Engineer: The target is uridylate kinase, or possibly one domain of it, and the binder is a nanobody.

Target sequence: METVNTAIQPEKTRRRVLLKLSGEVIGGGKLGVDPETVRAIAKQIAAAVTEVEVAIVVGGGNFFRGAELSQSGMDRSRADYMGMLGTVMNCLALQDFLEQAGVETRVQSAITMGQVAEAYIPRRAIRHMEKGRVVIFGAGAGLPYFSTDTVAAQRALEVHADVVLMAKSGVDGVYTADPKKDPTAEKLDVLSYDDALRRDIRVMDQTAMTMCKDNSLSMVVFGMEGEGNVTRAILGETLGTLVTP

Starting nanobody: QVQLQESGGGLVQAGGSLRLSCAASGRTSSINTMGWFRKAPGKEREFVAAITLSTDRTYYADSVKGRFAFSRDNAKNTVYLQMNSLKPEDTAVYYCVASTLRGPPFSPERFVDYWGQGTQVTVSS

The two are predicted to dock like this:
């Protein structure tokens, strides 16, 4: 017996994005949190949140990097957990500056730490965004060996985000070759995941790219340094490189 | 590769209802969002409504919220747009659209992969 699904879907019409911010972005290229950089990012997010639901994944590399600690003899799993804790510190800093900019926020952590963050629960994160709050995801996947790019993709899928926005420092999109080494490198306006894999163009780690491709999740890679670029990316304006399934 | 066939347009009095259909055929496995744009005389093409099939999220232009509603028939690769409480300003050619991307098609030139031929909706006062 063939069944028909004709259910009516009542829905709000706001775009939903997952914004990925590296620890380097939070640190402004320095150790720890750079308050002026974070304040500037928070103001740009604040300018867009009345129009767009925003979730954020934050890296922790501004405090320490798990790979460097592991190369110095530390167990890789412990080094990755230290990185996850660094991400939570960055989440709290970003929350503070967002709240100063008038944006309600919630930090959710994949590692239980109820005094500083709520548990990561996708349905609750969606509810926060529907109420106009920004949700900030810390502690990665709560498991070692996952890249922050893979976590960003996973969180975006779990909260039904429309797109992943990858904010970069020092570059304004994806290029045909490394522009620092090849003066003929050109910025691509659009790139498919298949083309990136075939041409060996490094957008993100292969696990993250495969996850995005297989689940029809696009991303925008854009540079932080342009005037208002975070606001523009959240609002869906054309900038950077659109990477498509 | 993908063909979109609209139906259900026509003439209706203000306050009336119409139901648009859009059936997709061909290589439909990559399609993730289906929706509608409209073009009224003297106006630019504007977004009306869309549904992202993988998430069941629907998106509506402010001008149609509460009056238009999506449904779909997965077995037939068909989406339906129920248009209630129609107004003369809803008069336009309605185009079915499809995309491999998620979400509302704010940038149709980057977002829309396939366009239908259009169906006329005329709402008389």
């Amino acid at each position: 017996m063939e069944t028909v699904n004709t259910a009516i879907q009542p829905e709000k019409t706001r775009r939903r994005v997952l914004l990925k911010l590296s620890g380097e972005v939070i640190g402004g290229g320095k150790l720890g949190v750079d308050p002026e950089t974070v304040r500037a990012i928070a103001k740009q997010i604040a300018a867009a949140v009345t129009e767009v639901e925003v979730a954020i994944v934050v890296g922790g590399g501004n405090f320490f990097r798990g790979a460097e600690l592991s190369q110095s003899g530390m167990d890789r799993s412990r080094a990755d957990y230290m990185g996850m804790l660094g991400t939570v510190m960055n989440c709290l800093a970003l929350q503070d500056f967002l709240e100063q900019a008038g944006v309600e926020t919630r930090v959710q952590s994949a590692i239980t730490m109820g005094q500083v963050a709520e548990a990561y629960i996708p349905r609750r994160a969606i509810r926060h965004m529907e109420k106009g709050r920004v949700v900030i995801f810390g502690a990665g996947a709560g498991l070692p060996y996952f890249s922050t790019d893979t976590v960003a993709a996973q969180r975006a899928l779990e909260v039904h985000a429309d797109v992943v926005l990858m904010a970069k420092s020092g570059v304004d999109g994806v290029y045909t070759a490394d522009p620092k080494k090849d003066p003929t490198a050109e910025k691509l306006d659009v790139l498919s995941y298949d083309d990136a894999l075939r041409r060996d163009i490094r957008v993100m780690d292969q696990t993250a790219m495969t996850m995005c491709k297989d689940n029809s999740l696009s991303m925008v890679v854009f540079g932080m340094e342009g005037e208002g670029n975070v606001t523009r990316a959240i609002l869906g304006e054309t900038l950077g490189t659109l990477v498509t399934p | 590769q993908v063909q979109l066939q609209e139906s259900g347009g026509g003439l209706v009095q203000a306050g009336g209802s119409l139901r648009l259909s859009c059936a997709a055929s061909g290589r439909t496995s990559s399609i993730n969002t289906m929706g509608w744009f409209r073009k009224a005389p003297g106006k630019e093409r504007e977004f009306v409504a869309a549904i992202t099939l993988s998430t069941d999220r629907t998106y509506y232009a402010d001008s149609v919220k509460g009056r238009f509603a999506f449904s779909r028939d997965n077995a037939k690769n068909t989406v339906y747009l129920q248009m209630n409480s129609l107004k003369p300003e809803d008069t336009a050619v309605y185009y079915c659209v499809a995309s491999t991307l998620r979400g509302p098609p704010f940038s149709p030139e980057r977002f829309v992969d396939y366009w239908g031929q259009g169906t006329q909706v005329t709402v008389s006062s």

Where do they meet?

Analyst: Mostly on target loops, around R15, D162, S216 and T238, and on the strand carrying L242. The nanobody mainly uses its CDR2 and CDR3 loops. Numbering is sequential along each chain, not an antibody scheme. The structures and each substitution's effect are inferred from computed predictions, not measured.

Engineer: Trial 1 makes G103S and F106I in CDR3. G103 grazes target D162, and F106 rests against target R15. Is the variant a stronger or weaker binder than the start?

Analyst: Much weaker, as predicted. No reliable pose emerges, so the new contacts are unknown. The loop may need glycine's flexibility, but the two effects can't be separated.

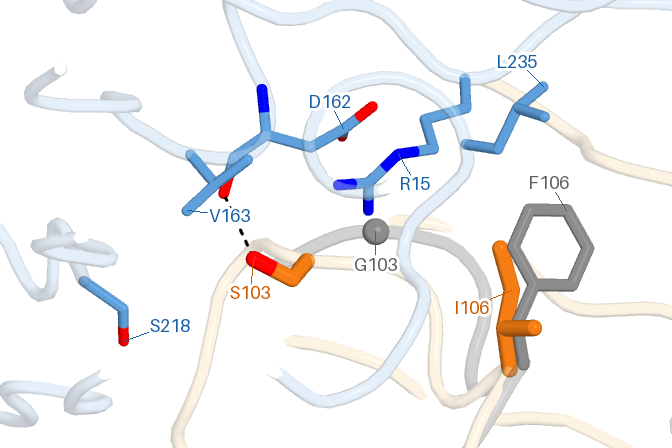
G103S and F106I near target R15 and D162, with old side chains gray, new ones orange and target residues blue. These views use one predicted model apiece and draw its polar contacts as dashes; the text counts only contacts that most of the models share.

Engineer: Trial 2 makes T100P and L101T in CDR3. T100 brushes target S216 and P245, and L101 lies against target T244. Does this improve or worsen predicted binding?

########

#### [What is being asked]
Each line between the start of the listing above and the line containing "The two are", with both ends counted, is to be set down unchanged.

#### [Written reply]
Engineer: The target is uridylate kinase, or possibly one domain of it, and the binder is a nanobody.

Target sequence: METVNTAIQPEKTRRRVLLKLSGEVIGGGKLGVDPETVRAIAKQIAAAVTEVEVAIVVGGGNFFRGAELSQSGMDRSRADYMGMLGTVMNCLALQDFLEQAGVETRVQSAITMGQVAEAYIPRRAIRHMEKGRVVIFGAGAGLPYFSTDTVAAQRALEVHADVVLMAKSGVDGVYTADPKKDPTAEKLDVLSYDDALRRDIRVMDQTAMTMCKDNSLSMVVFGMEGEGNVTRAILGETLGTLVTP

Starting nanobody: QVQLQESGGGLVQAGGSLRLSCAASGRTSSINTMGWFRKAPGKEREFVAAITLSTDRTYYADSVKGRFAFSRDNAKNTVYLQMNSLKPEDTAVYYCVASTLRGPPFSPERFVDYWGQGTQVTVSS

The two are predicted to dock like this:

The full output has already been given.